For many years, borrowers have been able to put down 10% and avoid mortgage insurance (MI) by doing a piggyback loan, or an 80-10-10, where there is a 10% down payment and a 10% second mortgage to go with an 80% first mortgage.  But now that Fannie and Freddie have increased pricing for the combo route, there isn’t as much benefit as there used to be with the combo.  Assuming we are talking about a borrower with a great credit score (740 or above), there is a .75 bump to the points (which is the equivalent of .125-.25% in rate) when doing a combo.  The cost to pay the MI up-front on a 90% loan is 1.29 points, or a bump to the rate of .25-.375%.

So here is an example:  Sales Price is $250,000 and borrower has 10% to put down.  For example purposes, we’ll say that the rate would have been 4.25% for this same customer if he/she had 20% to put down.  Option 1 is to do the 80-10-10.  The rate would be 4.5% on the first mortgage and probably prime plus 1.5% on the second (a home equity line of credit with interest only payments and prime is at 3.25%).  Option 2 would be to do a straight 90% loan paying the MI up-front, but building it into the rate, which would be 4.625% in this example.

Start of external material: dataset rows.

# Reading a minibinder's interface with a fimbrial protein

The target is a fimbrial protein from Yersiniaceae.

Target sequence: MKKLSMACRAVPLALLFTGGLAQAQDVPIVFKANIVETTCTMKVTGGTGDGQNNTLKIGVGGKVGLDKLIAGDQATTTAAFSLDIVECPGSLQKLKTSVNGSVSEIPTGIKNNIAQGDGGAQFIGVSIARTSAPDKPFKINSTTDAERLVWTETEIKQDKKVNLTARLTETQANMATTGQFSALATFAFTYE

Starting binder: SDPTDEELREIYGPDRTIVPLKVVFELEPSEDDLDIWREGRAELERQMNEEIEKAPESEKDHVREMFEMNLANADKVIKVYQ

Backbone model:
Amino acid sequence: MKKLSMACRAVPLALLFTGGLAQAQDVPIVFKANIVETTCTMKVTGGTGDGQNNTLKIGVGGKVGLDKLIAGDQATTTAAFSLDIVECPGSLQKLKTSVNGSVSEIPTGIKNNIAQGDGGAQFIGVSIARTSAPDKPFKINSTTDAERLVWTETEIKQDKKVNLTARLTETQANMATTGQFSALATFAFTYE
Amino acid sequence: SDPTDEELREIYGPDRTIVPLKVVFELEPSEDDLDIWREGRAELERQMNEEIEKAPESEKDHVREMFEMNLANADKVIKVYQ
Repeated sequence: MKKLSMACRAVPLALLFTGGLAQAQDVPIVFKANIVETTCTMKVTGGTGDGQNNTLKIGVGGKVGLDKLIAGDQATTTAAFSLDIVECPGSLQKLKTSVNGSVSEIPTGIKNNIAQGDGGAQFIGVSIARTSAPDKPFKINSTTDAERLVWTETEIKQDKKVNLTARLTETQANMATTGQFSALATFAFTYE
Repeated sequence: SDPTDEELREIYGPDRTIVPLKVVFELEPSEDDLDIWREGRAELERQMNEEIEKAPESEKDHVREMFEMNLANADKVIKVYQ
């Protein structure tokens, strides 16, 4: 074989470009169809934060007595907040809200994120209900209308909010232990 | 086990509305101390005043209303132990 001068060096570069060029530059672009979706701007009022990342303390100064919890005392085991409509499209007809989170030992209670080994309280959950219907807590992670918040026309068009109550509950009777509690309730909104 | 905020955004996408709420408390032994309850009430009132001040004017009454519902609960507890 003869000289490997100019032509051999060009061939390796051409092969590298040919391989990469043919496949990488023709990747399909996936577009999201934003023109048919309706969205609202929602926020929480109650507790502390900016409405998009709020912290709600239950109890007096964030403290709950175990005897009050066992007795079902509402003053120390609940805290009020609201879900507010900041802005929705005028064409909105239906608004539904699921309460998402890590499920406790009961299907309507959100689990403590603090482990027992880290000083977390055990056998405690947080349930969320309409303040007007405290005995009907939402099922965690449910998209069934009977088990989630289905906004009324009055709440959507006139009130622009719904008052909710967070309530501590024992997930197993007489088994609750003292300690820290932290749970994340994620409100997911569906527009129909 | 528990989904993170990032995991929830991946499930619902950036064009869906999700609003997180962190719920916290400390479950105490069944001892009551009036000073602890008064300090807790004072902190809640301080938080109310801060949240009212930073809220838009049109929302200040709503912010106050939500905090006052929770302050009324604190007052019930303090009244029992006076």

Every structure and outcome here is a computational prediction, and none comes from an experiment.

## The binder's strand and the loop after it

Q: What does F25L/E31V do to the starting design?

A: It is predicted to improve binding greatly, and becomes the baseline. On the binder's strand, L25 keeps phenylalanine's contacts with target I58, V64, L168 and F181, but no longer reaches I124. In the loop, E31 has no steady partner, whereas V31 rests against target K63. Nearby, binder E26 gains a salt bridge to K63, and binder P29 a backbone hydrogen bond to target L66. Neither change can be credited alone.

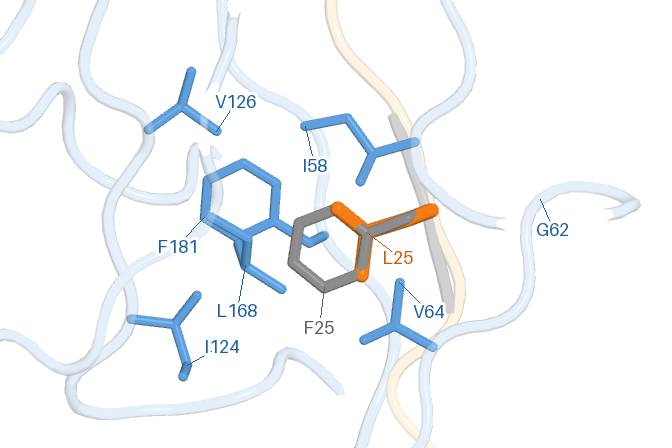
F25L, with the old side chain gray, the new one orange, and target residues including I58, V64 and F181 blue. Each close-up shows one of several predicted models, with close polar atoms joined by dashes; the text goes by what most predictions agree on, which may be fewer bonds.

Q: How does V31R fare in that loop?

  • Option 1 (80-10-10):  P&I - $1,013 plus payment for second mortgage of $99 (interest only at prime plus 1.5%);  Total: $1,112
  • Option 2 (financed MI): P&I: $1,157

So the 80-10-10 still offers a better payment solution in this example ($45 per month cheaper).  But it also means that $25,000 of the total money borrowed is on a fluctuating rate (subject to change with prime) and interest only is being paid.  Versus Option 2 where the total amount of the loan is fixed, so no adjustments to worry about, and principal is being paid towards the entire balance.  We still use the 80-10-10 regularly, particularly for clients that plan on making significant principal reductions to the second mortgage over the short term.  But doing the deal with the straight 90% loan, financing the MI, probably makes more sense if the borrower has no intentions of paying extra.  We will counsel the borrower on which one makes the most sense for the specific situation.

If you are ever interested in reading prior weekly emails, please visit my Facebook page. Mike Smalling Mortgage Advisor

The Week Ahead
This week, investors will continue to monitor events in Europe and the Middle East. The biggest US economic report will be Retail Sales, which will be released on Tuesday. Retail Sales account for about 70% of economic activity. The Producer Price Index (PPI) focuses on the increase in prices of "intermediate" goods used by companies to produce finished products and will come out on Wednesday. Industrial Production and NAHB Housing also will be released on Wednesday. Housing Starts and Philly Fed will round out the schedule on Thursday.

The Week That Was
Unexpected events outside the US had the greatest influence on mortgage rates last week. Violence in the Middle East and economic concerns about Europe caused investors to shift to safer assets, helping mortgage rates. Bond friendly comments from the Fed added to the improvement, and mortgage rates ended the week lower.

During periods of uncertainty, investors commonly reduce the risk in their portfolios. Generally, they shift from riskier assets such as stocks to relatively safer assets such as gold or US guaranteed bonds, including mortgage-backed securities (MBS). Added demand for MBS helped mortgage rates to improve last week as investors were confronted with concerns on two fronts. Violence in Israel caused tensions in the Middle East to increase. In addition, there were signs that the largest bank in Portugal may default on its debt. This caused investors to question the level of reserves held by the banks in Europe and the outlook for economic growth in the region.

The news from the Fed last week also was favorable for mortgage rates. There were no big surprises in the FOMC Minutes from the June 18 Fed Meeting and no new guidance on the timing of the first fed funds rate hike. The positive news for mortgage rates came as the Fed provided a little more detail on its plans for its mortgage-backed securities (MBS) portfolio. The Fed's portfolio has been growing at a scheduled pace as the Fed has been reinvesting principal payments received and adding new MBS. The Minutes indicated that the purchases of new MBS will end in October as expected. After that time, the Fed plans to continue to reinvest principal payments received, which will hold the size of its portfolio steady, at least until the first fed funds rate hike. Principal payments have been averaging $16 billion per month, so investors were pleased that the reinvestment will continue for quite a while, as the added demand for MBS helps keep mortgage rates low.